Location: Plant, Soil and Nutrition Research
Project Number: 1907-21000-036-00
Start Date: Jun 28, 2013
End Date: Jun 27, 2018
1) Study the role of sorghum AlMBP in regulating aluminum (Al) activated citrate transport via the sorghum Al tolerance protein, SbMATE. Will use a combination of ESI-Q-TOF MS/ ion mobility spectrometry and metal-ion chromatography to determine kinetics and specificity of Al binding by AlMBP. 2) Determine if Al binding by AlMBP causes this protein to disassociate from SbMATE using in vitro pull down assays, in vivo BiFC assays, and chemical cross-linking followed by LC-MS/MS analysis. 3) Determine the functional role of the SbMBP-SbMATE interaction by expressing both proteins in heterologous systems (oocytes and yeast) to determine if this confers Al activated of citrate exudation.4) Study the role of phosphorylation in regulation of SbMATE transport function via electrophysiological analysis of citrate efflux based on co-expression of SbMATE and candidate kinase proteins (CIPKs and calcineurin B-like [CBL] proteins) in oocytes.5) Investigate the role of protein structure in transport function for the plant MATE proteins that mediate citrate efflux and are involved in Al tolerance.
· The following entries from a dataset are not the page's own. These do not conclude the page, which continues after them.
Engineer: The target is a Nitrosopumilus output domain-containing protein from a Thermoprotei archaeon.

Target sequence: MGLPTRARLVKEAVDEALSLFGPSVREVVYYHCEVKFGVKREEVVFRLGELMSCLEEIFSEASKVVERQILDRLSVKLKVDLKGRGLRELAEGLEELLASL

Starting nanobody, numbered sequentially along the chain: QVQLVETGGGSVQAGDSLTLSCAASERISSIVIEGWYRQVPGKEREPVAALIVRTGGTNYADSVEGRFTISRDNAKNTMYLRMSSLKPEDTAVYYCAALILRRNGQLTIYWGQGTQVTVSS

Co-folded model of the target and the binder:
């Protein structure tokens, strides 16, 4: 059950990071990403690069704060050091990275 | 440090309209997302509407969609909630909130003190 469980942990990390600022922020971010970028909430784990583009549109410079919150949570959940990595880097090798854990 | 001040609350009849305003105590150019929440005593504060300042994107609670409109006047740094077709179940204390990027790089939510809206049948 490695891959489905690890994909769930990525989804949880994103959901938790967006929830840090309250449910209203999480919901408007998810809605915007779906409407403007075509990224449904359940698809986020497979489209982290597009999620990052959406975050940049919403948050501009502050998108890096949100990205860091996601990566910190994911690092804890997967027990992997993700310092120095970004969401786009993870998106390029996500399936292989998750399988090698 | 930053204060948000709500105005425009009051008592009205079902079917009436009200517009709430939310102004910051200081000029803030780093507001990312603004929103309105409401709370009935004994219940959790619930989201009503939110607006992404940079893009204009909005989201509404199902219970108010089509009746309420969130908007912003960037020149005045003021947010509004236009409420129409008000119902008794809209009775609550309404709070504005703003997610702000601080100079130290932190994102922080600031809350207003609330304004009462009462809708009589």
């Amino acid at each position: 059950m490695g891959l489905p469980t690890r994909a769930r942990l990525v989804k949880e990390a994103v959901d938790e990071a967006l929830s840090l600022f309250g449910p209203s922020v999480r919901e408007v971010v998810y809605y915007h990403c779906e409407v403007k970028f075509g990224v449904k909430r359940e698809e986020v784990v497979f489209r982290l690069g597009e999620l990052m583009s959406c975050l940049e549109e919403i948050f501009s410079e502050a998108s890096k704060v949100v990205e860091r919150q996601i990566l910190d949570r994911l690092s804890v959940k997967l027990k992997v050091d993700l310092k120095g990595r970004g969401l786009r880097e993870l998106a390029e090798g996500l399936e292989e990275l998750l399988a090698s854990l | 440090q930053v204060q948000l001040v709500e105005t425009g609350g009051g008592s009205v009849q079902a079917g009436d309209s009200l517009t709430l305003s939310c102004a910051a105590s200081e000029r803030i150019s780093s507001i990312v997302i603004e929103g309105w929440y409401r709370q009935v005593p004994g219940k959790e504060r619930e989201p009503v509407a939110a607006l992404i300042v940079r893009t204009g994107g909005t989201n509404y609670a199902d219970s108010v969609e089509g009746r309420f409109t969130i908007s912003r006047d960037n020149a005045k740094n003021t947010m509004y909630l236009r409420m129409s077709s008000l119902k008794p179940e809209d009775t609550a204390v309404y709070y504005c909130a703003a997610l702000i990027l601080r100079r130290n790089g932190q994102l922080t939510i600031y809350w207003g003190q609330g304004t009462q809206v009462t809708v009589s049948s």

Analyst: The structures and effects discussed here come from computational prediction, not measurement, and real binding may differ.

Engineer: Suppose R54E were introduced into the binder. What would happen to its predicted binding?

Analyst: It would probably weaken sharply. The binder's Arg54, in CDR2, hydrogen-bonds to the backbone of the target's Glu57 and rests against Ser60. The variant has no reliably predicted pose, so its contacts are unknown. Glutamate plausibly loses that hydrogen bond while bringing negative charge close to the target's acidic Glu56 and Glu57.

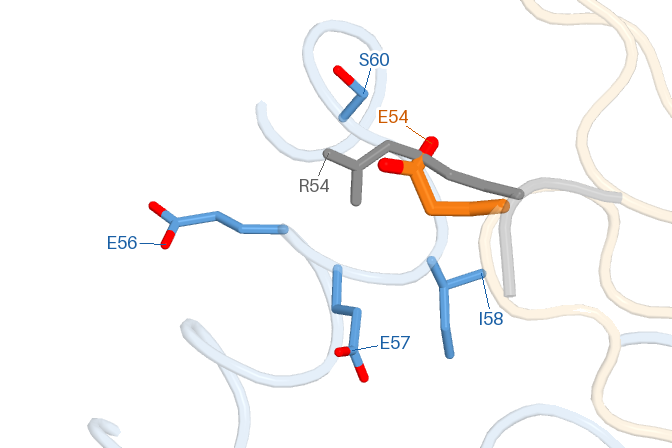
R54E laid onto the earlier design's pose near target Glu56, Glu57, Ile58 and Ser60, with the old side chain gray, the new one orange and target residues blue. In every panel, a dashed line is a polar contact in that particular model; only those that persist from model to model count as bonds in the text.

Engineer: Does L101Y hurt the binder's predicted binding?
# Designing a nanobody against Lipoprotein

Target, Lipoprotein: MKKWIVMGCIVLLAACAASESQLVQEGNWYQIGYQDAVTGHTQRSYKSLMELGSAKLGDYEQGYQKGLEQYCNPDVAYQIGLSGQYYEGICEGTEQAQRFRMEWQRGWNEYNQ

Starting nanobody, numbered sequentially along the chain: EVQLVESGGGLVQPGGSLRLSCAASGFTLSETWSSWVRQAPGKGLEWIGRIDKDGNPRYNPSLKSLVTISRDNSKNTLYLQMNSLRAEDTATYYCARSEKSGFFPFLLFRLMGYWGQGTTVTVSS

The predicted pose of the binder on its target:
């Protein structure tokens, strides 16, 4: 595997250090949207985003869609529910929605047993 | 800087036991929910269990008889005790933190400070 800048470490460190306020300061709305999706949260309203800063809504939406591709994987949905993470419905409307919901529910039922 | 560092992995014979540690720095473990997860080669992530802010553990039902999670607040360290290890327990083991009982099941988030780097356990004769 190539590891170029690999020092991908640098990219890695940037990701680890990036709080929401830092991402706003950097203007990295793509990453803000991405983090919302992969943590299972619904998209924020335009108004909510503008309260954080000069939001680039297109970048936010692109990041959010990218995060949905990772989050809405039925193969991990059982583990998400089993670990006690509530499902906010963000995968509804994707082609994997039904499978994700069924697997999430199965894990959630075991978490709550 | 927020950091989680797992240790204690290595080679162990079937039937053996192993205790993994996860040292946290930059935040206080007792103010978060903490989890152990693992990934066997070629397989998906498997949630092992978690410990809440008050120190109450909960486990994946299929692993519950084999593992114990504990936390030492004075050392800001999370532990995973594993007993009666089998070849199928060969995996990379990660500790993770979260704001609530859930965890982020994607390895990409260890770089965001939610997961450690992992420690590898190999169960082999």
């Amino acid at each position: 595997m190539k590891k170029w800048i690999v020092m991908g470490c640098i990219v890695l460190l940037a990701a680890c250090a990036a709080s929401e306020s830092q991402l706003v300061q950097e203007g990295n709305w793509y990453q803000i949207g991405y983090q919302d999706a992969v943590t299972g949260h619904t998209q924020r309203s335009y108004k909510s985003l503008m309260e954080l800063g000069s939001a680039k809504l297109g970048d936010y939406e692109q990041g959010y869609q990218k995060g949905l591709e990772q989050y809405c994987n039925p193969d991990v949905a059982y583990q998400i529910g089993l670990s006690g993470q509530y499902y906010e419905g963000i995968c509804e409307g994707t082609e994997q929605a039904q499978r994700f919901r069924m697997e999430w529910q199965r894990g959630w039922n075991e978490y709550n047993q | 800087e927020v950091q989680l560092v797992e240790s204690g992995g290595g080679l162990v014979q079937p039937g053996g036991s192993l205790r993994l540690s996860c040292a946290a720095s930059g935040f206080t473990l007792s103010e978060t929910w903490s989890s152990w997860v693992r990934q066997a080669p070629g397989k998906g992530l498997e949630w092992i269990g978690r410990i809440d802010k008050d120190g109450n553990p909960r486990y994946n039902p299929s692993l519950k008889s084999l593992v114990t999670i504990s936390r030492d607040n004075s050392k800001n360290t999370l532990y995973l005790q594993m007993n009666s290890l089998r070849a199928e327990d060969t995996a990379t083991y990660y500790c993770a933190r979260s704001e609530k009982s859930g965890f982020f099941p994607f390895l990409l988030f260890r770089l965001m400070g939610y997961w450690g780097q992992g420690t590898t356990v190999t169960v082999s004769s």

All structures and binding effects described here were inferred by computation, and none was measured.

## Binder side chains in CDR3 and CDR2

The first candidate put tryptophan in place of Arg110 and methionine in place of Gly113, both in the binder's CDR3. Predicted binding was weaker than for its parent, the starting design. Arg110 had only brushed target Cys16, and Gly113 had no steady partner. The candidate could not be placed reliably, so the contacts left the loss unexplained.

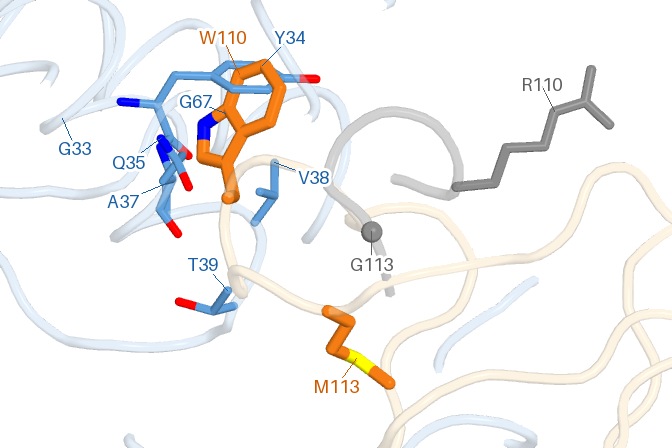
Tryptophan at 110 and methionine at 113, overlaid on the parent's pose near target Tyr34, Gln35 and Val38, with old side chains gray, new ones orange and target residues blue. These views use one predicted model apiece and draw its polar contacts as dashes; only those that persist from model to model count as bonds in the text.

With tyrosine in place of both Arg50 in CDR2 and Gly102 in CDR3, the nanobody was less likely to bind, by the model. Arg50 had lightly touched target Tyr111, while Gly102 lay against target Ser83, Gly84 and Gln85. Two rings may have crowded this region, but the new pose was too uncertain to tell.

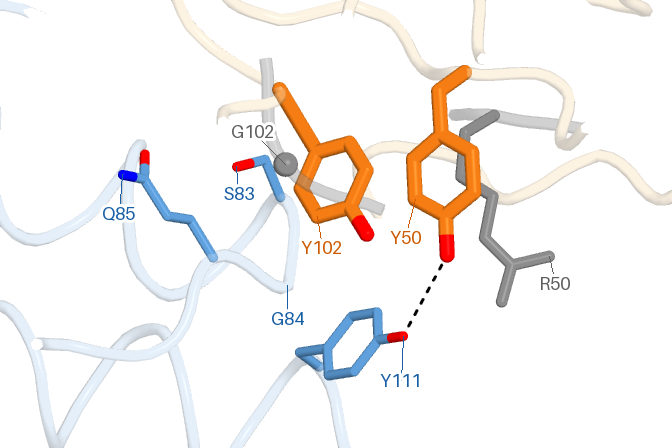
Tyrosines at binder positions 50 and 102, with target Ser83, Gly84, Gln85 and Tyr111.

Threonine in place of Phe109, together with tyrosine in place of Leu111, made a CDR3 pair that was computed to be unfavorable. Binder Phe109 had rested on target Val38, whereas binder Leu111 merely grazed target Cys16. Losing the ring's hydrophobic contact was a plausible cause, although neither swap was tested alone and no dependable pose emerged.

Will determine the 3D crystal structure of SbMATE and use this structural model to direct functional analysis of SbMATE transport in oocytes. 6) After identifying altered SbMATE-type transporters that show enhanced function, the effects of these variants in plants will be determined by expressing SbMATE variants in transgenic Arabidopsis seedlings, and determining changes in Al tolerance. 7) In studies on rice Al tolerance, we will mine genome-wide association (GWA) data to identify/test candidate rice Al tolerance genes by a combination of high resolution mapping, molecular analysis in rice, expression of candidate Al tolerance genes in transgenic rice, and functional analysis of candidate transporter genes such as the Nrat1 Al transporter in heterologous systems (oocytes and yeast). 8) For research on root system architecture, we will mine data from joint linkage-GWA analysis on rice RSA traits to identify regions of the rice genome controlling root traits that play a role in nutrient acquisition (P, water and N) under limiting conditions. This will involve a combination of fine scale mapping, mRNA seq analysis of candidate genes, expression of candidate RSA trait genes in transgenic rice, and the verification of functionality of different root architectures by looking at performance in soil under limiting (low water, N or P) conditions.